• Task item
Within the records that follow, find every line containing the string "rests". Copy those lines.

--- Recorded data Enclosed Below ---

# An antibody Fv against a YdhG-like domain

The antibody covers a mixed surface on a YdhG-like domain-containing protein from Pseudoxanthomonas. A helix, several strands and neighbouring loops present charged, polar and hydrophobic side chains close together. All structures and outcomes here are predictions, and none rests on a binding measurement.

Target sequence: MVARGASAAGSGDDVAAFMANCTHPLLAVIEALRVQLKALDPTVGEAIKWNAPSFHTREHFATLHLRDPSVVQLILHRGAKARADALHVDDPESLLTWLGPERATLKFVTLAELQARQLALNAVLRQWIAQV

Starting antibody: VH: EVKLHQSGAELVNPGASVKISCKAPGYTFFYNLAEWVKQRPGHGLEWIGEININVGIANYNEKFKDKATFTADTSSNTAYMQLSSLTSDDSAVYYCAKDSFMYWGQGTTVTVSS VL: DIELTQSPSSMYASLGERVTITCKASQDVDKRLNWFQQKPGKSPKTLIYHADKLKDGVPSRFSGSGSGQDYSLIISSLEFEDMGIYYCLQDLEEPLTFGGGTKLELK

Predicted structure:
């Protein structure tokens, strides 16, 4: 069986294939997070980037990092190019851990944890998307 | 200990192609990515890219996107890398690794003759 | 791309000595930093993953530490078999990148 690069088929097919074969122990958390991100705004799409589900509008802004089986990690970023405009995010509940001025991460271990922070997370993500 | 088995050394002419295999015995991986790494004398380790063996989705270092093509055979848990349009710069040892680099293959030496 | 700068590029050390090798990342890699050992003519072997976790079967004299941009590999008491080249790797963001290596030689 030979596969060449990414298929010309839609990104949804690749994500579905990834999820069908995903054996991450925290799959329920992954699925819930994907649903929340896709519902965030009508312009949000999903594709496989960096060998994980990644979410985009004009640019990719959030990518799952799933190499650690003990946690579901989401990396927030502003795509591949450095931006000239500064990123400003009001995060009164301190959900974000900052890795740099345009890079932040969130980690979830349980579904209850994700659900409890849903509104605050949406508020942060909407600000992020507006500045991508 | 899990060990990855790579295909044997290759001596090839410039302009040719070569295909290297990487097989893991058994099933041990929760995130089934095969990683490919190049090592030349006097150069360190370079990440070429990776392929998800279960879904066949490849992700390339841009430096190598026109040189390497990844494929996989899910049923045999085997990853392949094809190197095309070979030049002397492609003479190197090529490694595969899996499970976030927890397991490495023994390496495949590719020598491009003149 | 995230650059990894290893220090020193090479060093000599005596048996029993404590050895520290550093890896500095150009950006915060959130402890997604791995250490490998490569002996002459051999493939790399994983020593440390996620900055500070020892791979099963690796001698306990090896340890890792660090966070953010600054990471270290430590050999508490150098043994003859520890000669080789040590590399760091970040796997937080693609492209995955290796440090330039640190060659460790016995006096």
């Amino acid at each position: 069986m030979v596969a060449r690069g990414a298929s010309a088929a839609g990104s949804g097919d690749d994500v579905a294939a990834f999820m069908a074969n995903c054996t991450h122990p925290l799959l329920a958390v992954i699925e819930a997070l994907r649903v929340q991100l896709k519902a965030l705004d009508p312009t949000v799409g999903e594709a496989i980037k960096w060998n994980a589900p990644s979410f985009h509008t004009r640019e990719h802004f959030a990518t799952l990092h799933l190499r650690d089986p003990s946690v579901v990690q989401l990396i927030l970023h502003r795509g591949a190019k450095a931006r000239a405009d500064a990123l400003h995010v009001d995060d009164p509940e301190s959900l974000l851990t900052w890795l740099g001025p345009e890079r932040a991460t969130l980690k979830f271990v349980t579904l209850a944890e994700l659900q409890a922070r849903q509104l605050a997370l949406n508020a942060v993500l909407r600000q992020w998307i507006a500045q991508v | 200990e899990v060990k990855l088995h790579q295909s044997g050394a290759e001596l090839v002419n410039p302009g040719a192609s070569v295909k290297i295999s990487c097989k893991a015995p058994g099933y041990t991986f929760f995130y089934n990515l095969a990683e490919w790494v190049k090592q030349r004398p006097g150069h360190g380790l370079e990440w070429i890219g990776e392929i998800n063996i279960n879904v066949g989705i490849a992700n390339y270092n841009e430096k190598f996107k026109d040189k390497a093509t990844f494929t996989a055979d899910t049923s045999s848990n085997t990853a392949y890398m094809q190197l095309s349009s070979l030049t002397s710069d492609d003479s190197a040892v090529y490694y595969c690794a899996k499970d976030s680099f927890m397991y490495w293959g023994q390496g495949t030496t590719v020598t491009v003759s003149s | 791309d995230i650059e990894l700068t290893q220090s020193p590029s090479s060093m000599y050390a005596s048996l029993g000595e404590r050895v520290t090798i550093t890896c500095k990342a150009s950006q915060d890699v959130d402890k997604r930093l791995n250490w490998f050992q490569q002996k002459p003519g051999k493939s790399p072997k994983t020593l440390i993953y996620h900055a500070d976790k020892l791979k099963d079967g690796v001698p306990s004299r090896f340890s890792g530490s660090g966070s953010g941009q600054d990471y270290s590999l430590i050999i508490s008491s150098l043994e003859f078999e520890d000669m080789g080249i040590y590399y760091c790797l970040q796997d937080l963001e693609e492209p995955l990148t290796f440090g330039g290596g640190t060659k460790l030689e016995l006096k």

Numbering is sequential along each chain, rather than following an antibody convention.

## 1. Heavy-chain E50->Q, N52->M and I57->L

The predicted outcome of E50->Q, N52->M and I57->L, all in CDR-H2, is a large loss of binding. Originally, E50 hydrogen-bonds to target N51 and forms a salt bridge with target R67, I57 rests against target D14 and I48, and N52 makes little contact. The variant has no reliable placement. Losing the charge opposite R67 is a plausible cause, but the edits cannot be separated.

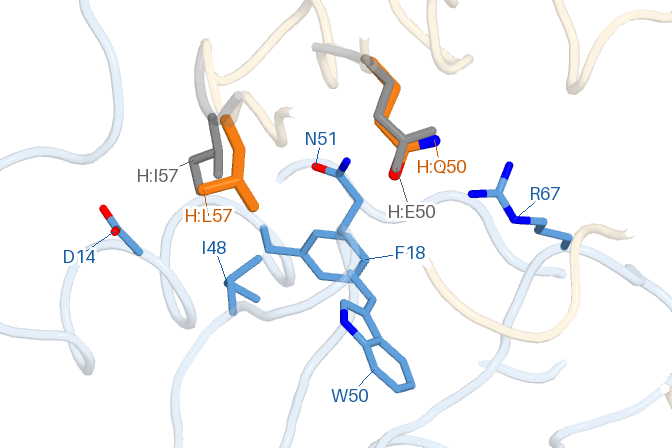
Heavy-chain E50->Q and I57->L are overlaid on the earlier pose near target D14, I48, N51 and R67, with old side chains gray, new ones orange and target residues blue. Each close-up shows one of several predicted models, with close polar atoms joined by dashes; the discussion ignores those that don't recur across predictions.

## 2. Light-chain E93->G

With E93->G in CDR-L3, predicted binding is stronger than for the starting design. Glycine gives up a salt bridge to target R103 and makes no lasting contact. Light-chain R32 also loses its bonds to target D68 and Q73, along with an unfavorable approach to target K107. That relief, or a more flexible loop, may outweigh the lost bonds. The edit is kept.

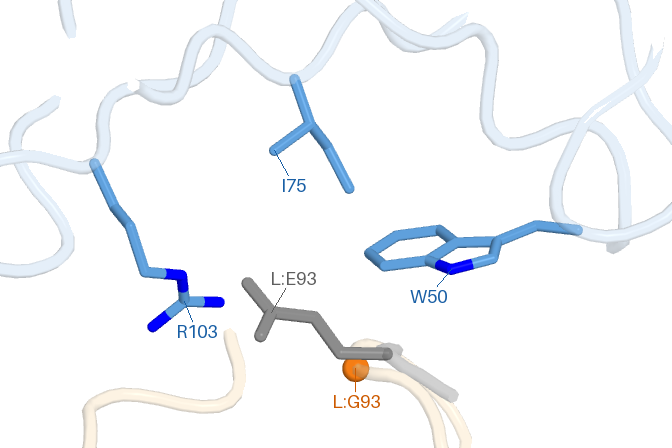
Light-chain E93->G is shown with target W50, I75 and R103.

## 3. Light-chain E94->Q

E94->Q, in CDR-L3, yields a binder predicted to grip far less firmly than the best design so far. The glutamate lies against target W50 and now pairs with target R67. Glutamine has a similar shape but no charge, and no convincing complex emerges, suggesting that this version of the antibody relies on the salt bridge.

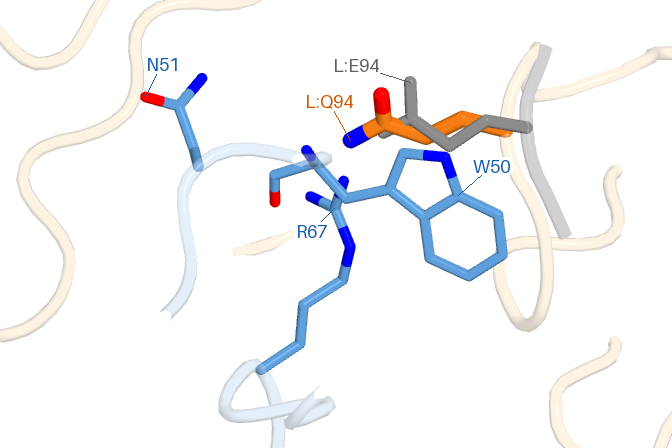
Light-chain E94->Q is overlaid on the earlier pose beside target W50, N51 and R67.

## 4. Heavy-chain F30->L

--- End of Enclosed Recorded data ---

• Reply to the exercise
The antibody covers a mixed surface on a YdhG-like domain-containing protein from Pseudoxanthomonas. A helix, several strands and neighbouring loops present charged, polar and hydrophobic side chains close together. All structures and outcomes here are predictions, and none rests on a binding measurement.
The predicted outcome of E50->Q, N52->M and I57->L, all in CDR-H2, is a large loss of binding. Originally, E50 hydrogen-bonds to target N51 and forms a salt bridge with target R67, I57 rests against target D14 and I48, and N52 makes little contact. The variant has no reliable placement. Losing the charge opposite R67 is a plausible cause, but the edits cannot be separated.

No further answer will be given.